FoodDrinkEurope has stressed that the agri-food sector is particularly vulnerable in the case of a “no-deal Brexit”, and reiterates that either way, whether it is a “soft” or “hard” Brexit, it will be disruptive to the market. The contingency measures as announced by the European Commission are therefore welcomed.
The UK imports €33 billion worth of food and drink products every year from the European Union; should the UK leave both the Single Market and the Customs Union, there will be significant difficulties in continuing this trade.
The European Commission’s contingency measures provide some certainty and clarity for our businesses; we note for example, the flexibility provided by the suggestion to allow for the exhaustion of stock already on the market before the date of departure, and proposals highlighted by Vice President Katainen for checks on product safety to be carried out in the least disruptive manner, away from the land border on the island of Ireland if possible.
FoodDrinkEurope is mindful that for many companies, in particular SMEs, this will be the first time they do business with a “third country”, a move which requires considerable financial and human resources.
Whilst we welcome this latest approach by the European Commission in preparing for “no-deal Brexit”, further contingency measures may be necessary to avoid the potential devastating economic disruption, including the loss of jobs, that a “no-deal Brexit” may entail.
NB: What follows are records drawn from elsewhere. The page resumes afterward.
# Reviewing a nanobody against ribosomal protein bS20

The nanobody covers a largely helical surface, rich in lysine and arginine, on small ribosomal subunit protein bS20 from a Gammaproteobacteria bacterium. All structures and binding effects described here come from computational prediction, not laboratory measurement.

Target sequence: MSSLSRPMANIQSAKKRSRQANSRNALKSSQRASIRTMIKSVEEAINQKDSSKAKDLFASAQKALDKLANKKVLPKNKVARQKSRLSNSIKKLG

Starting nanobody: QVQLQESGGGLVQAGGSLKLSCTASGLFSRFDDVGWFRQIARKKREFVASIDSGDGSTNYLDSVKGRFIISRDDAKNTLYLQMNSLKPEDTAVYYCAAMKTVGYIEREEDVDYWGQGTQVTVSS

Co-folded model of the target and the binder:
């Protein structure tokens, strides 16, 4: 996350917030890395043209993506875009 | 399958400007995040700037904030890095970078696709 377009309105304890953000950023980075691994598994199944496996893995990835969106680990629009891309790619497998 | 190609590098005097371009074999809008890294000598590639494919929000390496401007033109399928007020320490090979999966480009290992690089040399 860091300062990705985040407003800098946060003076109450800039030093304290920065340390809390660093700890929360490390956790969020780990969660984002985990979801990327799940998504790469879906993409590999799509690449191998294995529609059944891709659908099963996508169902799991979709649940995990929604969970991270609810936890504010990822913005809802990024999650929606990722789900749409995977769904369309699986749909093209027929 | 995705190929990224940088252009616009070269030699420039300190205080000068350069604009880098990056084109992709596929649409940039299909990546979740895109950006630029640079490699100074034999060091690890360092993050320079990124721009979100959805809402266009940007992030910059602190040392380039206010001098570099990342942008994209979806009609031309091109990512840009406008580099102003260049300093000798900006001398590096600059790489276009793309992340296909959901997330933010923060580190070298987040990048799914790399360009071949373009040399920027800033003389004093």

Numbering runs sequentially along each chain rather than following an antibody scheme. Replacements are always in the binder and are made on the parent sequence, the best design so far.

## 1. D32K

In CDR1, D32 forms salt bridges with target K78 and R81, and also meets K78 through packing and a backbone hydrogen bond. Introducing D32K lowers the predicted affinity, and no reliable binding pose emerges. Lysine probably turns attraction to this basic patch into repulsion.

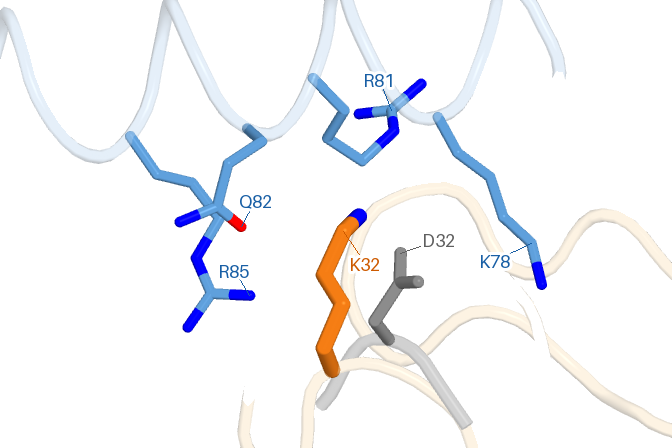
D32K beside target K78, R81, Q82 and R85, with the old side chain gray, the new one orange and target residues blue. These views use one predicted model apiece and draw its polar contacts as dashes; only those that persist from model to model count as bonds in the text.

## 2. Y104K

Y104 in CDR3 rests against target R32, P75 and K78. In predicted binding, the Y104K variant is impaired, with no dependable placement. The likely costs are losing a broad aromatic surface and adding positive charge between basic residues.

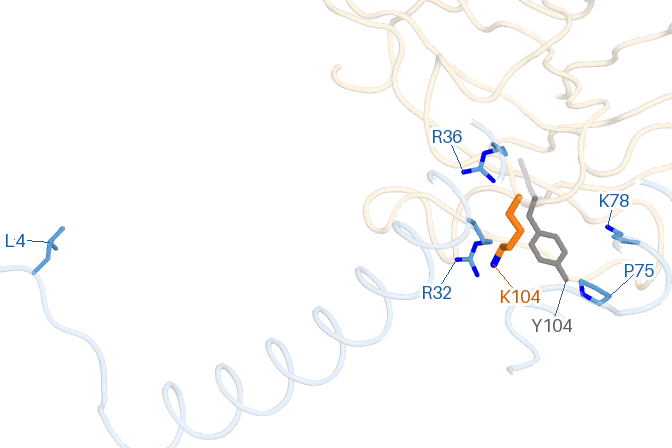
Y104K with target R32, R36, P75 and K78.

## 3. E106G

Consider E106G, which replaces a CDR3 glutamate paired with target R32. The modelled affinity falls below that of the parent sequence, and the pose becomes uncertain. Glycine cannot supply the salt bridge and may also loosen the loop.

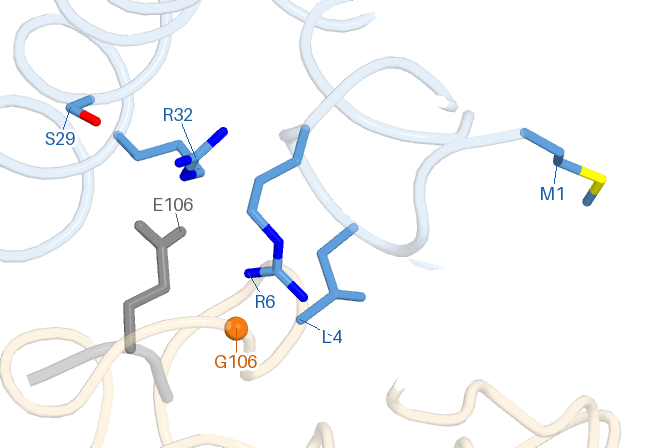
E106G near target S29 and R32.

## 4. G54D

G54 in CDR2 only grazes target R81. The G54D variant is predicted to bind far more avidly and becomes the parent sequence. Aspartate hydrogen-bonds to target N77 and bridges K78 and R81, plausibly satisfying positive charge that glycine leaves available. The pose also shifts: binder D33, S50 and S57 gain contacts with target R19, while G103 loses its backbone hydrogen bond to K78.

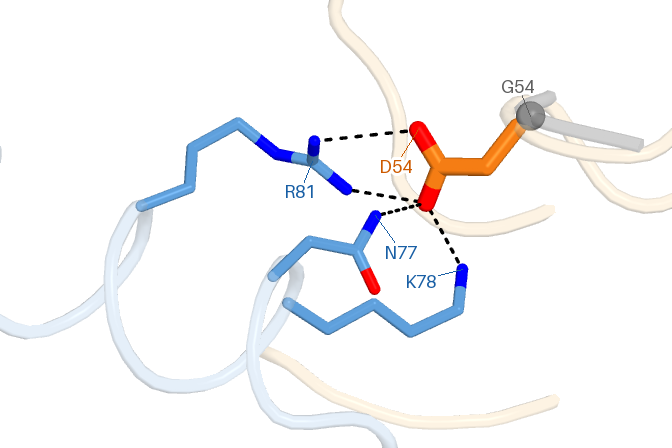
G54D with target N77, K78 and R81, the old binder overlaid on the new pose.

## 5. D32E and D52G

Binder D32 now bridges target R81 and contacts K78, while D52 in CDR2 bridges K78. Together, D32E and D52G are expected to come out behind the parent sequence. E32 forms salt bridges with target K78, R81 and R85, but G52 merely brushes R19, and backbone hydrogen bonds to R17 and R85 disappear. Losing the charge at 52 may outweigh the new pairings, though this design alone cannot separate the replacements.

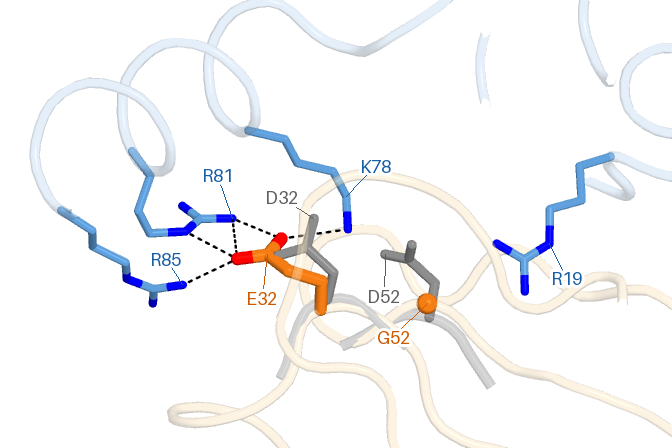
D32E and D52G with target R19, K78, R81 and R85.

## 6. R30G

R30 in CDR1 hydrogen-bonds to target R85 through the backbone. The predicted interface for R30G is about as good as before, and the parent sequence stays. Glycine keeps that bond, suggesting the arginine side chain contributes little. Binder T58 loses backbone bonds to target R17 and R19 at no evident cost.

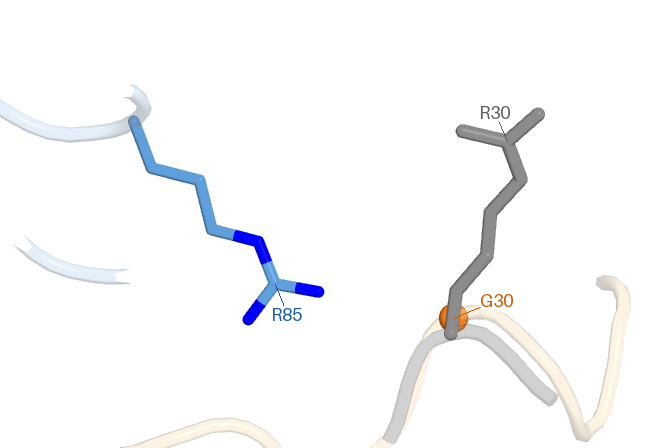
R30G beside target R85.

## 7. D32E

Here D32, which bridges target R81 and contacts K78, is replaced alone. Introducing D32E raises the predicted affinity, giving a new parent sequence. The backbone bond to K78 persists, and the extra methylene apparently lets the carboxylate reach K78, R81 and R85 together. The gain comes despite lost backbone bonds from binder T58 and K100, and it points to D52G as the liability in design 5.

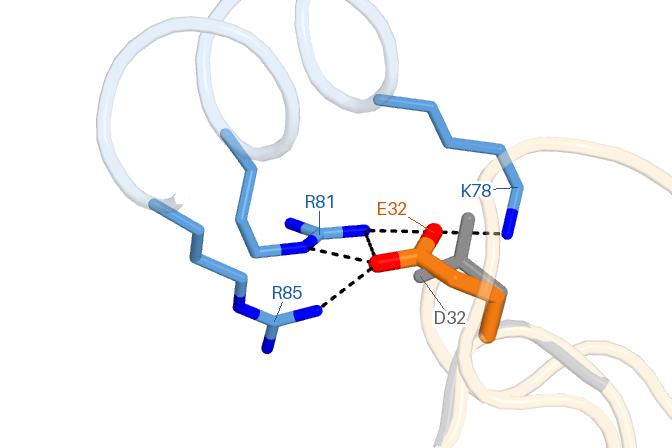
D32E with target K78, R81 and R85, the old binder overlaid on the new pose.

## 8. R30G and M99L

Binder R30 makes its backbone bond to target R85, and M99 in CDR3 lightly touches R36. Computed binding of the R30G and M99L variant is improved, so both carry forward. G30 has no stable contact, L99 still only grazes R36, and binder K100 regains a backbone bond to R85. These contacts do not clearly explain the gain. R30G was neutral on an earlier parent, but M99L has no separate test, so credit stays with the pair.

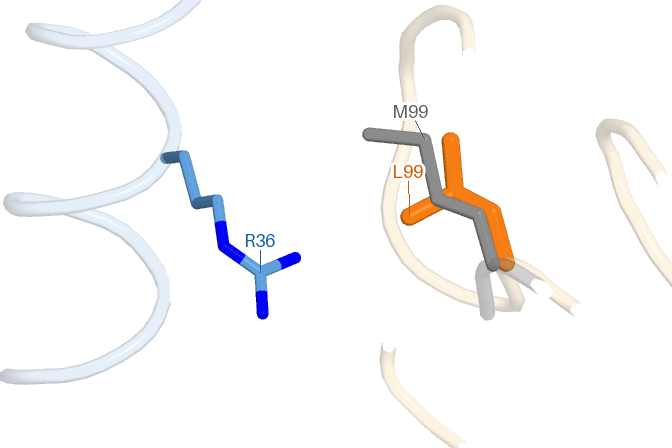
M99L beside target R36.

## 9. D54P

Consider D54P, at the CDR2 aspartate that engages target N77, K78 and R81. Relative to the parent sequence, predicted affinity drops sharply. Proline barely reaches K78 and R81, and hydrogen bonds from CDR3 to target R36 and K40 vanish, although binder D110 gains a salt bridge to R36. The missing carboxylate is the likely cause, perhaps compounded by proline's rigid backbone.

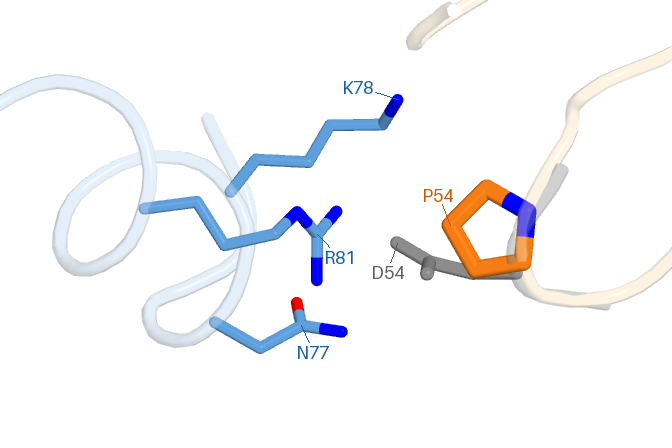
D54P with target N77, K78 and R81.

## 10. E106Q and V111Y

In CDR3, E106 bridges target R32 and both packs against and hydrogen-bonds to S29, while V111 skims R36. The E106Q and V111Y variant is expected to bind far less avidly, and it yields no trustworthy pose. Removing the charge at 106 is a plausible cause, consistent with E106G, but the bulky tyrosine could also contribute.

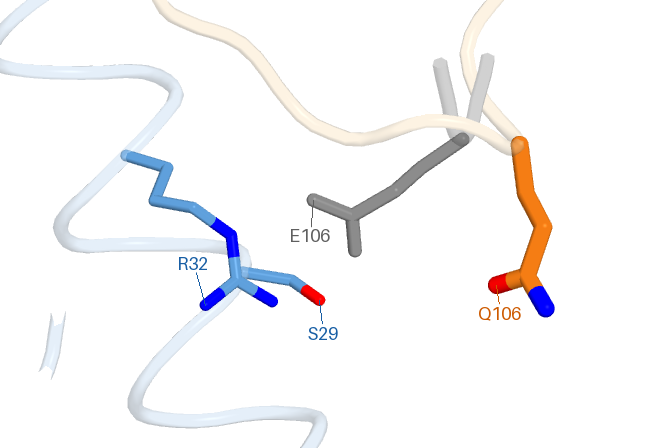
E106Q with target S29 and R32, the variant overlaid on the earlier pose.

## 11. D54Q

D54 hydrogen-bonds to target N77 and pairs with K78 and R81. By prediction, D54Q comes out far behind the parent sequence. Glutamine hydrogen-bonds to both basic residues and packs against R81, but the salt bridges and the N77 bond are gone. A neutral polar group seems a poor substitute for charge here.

Should the UK crash out of the EU, we look forward to engaging with the Commission and relevant national authorities to ensure that these negative consequences can be mitigated as much as possible.
Mella Frewen, FoodDrinkEurope Director General, stated: “We deeply regret that a ‘no-deal Brexit’ is now described as the ‘likely scenario’ and we are determined to help our businesses best prepare for this unfortunate potential outcome. We look forward to continued cooperation with the European Commission in order to ensure that food and drink companies are as prepared as possible for future trade with the UK as a third country.”